(Beginning of SOURCE DATA)

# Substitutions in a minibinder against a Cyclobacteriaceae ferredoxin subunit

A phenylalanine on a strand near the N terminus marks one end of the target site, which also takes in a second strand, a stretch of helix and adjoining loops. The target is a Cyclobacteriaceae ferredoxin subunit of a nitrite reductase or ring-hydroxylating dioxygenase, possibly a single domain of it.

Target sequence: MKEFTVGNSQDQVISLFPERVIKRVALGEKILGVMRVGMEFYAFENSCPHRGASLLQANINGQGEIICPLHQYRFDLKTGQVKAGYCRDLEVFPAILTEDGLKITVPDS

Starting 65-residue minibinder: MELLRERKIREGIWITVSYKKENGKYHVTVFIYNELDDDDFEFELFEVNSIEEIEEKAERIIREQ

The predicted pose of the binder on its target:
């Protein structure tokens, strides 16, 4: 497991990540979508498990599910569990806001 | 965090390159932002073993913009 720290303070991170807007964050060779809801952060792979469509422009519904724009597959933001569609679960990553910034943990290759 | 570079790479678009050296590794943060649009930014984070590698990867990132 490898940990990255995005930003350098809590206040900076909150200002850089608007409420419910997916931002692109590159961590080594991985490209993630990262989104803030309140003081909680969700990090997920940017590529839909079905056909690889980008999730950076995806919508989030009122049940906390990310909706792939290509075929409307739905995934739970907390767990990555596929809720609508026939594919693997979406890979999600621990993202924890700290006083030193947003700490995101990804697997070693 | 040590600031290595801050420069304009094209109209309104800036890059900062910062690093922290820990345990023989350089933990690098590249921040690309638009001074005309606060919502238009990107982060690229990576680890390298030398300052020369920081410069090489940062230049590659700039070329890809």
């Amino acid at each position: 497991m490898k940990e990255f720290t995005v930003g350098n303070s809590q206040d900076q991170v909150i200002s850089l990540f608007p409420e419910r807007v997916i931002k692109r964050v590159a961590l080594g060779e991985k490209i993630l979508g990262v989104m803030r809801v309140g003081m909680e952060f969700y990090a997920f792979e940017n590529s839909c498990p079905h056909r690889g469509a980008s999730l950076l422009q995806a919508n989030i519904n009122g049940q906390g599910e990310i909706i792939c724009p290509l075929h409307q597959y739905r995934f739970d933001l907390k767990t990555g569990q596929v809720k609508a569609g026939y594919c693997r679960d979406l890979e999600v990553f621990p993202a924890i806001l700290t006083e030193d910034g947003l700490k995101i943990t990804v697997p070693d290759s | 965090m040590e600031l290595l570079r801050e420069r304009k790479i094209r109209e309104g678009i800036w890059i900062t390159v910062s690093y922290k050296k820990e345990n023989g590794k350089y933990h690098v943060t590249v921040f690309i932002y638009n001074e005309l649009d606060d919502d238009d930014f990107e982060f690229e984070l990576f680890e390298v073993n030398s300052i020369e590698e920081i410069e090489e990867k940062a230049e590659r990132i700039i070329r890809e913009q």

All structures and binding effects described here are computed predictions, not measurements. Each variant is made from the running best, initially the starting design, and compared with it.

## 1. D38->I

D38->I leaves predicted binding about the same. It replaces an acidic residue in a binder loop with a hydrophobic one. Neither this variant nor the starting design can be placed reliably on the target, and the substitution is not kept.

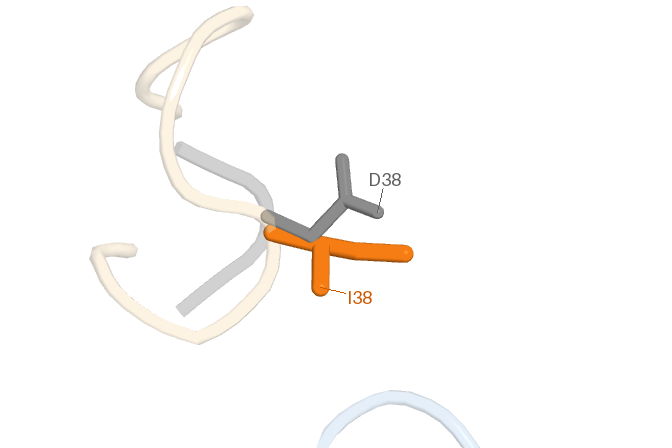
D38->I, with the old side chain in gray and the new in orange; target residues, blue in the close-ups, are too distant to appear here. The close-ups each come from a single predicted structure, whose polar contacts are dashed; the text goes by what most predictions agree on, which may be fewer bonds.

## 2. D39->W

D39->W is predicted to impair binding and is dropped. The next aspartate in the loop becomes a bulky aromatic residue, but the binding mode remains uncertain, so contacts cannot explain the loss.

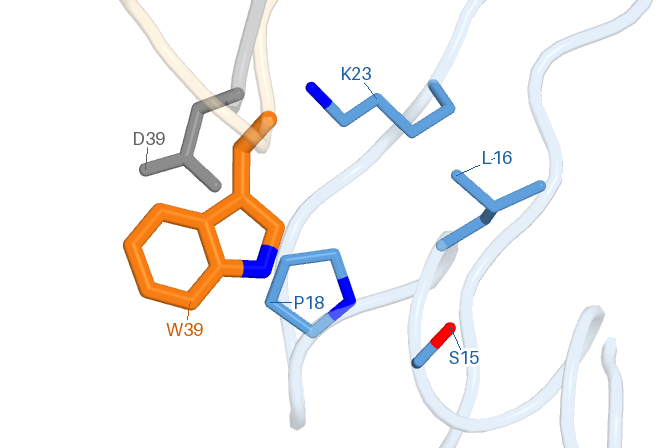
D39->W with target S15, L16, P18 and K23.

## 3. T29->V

(End of SOURCE DATA)

### YOUR ASSIGNMENT
In the records above, locate each line with the word "predictions". Copy all such lines.

### ANSWER SPACE
All structures and binding effects described here are computed predictions, not measurements. Each variant is made from the running best, initially the starting design, and compared with it.
D38->I, with the old side chain in gray and the new in orange; target residues, blue in the close-ups, are too distant to appear here. The close-ups each come from a single predicted structure, whose polar contacts are dashed; the text goes by what most predictions agree on, which may be fewer bonds.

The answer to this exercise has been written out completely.